Details of TCP three-way handshake Connection Establishment in socket
When the client calls connect, it triggers the connection request and sends SYN J packet to the server, then connect enters the blocking state. The server listens to the connection request, namely receives the SYN J packet, calls the accept function to receive the request and sends SYN K, ACK J+1 to the client, then accept enters the blocking state; After the client receives the SYN K and ACK J+1 from the server, connect returns and confirms the SYN K. When the server receives ACK K+1, accept returns, thus completing the three-way handshake and establishing the connection.
The client’s connect returned for the second time in three-way handshake, while the server’s accept returned for the third time in three-way handshake.

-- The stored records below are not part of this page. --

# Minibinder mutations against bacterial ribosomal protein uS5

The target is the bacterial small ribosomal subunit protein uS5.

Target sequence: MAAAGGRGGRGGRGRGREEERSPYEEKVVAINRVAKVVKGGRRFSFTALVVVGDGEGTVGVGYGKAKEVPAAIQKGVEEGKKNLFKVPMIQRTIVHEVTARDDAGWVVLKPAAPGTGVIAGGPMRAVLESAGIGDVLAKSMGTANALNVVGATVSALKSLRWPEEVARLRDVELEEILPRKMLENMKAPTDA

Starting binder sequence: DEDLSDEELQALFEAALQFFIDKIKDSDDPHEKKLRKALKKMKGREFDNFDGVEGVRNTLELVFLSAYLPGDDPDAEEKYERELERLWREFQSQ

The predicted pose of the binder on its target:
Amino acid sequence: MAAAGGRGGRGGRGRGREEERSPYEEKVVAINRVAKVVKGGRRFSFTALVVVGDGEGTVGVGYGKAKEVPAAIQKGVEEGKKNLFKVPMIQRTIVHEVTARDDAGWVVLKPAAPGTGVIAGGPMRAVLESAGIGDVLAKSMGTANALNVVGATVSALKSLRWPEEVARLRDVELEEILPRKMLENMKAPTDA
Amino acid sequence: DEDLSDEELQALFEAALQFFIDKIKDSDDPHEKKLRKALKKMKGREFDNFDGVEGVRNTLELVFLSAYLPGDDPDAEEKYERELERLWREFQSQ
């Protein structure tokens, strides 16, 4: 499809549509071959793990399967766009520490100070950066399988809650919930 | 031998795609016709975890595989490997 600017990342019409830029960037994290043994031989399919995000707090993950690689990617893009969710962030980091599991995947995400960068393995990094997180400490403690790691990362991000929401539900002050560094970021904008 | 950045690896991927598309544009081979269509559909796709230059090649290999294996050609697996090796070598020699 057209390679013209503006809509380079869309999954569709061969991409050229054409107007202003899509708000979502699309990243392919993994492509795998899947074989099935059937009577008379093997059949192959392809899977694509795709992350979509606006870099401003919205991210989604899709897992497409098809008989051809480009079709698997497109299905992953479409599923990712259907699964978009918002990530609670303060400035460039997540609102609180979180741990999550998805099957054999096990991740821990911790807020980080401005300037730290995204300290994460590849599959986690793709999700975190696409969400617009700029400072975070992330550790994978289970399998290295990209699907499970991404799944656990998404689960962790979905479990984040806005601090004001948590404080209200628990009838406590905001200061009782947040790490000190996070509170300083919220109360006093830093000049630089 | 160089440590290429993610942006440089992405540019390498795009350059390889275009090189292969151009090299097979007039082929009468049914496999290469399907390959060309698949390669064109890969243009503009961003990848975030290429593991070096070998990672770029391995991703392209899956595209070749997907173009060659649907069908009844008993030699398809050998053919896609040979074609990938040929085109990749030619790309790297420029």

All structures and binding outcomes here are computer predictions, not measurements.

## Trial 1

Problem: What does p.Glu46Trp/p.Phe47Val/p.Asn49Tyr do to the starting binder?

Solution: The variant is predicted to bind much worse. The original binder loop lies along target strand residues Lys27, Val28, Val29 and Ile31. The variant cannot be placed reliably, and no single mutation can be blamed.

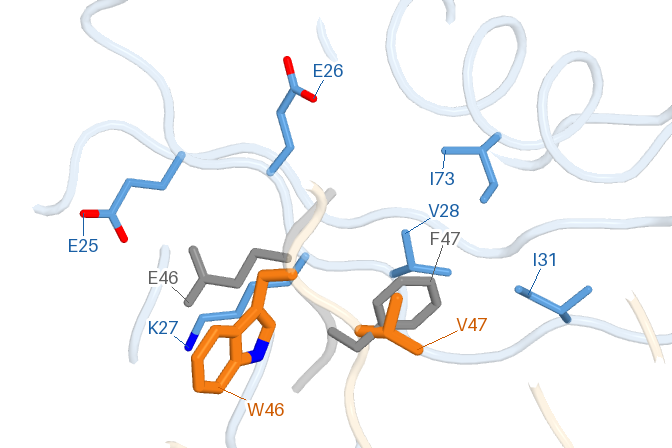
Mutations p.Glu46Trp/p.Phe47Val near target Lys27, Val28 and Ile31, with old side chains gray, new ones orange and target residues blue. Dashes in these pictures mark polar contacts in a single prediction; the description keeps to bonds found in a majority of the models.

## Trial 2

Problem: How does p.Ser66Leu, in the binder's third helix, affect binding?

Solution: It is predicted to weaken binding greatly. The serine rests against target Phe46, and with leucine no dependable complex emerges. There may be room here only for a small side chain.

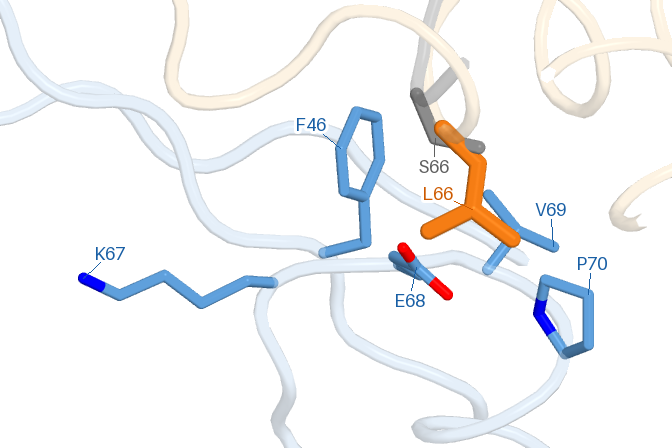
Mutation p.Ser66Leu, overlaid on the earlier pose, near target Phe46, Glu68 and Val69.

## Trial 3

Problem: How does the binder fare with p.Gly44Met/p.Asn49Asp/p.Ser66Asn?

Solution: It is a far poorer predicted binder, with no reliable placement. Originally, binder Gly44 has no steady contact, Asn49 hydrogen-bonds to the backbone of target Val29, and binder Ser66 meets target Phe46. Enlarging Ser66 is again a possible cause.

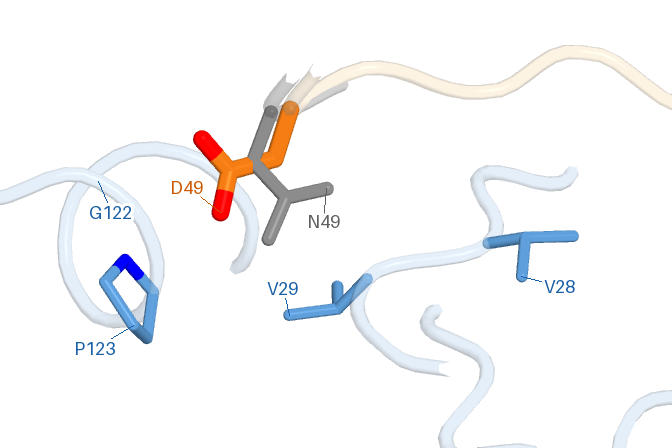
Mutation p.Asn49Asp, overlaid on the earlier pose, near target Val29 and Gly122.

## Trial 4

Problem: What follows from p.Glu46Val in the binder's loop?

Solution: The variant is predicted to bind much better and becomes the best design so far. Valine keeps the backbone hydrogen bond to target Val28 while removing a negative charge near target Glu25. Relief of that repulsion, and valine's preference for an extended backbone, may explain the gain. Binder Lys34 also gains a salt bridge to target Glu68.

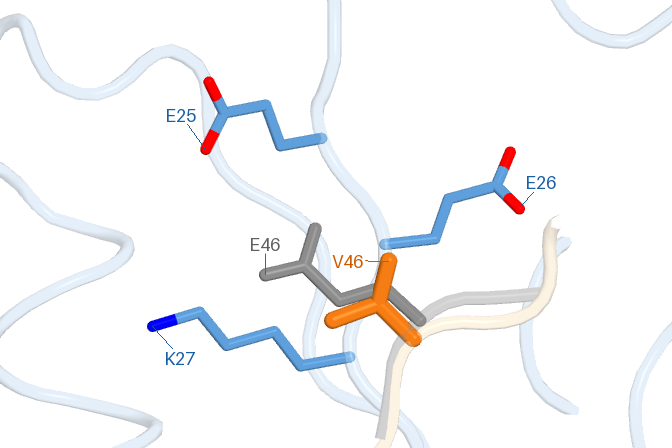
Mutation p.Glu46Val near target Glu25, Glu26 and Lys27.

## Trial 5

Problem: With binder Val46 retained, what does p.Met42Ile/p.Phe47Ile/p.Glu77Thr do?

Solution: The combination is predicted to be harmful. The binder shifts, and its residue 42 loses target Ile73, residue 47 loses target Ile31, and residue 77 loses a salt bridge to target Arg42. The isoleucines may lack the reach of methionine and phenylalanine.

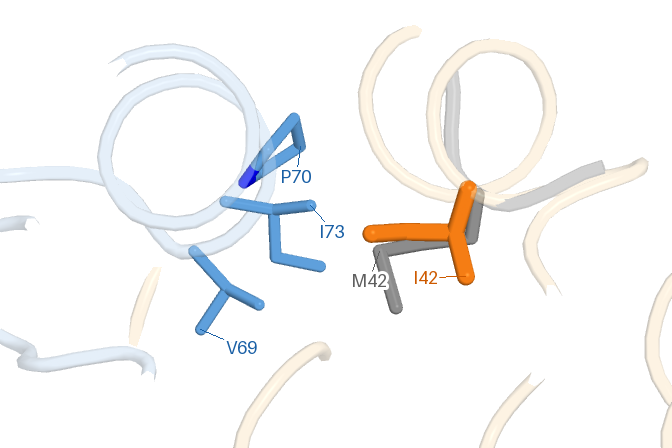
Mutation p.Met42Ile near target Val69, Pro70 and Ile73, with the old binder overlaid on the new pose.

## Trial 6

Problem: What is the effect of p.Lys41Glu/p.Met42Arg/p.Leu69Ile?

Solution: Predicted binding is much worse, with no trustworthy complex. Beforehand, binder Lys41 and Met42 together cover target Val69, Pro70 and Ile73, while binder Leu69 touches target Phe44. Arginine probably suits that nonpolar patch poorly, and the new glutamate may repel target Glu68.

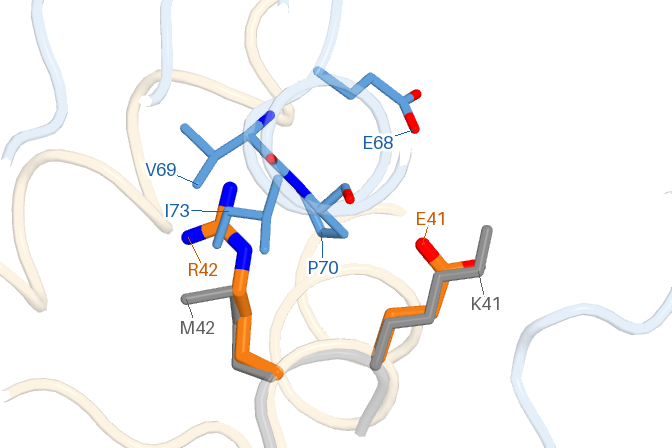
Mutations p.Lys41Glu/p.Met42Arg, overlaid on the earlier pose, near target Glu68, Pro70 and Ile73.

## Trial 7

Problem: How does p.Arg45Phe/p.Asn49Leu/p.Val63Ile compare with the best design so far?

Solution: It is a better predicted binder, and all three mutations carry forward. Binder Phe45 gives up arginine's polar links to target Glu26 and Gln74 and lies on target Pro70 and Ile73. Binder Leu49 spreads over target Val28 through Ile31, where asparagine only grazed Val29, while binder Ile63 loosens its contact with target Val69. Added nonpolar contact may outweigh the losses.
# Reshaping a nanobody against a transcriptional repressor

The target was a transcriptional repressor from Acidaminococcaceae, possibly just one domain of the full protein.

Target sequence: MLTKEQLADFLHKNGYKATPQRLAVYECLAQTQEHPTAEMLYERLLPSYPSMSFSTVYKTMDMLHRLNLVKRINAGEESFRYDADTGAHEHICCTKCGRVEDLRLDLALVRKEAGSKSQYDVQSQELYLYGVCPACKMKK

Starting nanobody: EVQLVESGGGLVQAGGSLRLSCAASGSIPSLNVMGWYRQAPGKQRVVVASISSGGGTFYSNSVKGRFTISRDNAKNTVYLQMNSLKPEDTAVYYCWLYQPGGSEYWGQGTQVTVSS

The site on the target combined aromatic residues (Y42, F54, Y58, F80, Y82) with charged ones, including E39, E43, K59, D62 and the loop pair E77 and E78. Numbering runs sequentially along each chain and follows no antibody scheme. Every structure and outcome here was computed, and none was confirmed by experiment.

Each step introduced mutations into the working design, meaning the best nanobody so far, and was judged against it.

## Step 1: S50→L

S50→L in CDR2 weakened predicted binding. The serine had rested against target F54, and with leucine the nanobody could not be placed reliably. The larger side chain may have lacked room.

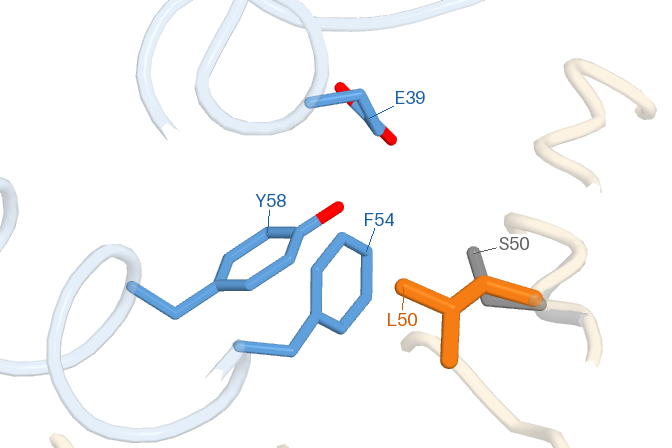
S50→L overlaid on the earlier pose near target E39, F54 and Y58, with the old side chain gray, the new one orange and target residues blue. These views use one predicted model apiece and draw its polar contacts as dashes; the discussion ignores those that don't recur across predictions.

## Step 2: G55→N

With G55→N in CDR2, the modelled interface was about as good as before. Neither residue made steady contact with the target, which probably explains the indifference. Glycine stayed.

Socket Layer Execution Logic in three-way handshake
三次握手建立TCP连接的流程如下:
C(Browser) S(www.baidu.com)
1. CLOSED LISTEN
2. SYN-SENT →<SEQ=0><CTL=SYN> → SYN-RECEIVED
3. ESTABLISHED← <SEQ=0><ACK=1><CTL=SYN,ACK> ← SYN-RECEIVED
4. ESTABLISHED→ <SEQ=1><ACK=1><CTL=ACK> → ESTABLISHED
3-Way Handshake for Connection Synchronization
S calls the listen function of socket to enter listening state; C calls connect function to connect S: [SYN], S calls accept function to accept C’s connection and initiate connection with C direction: [SYN,ACK]. C Send [ACK] to complete three-way handshake, connect function returns; After s receives [ACK] from c, the accept function returns.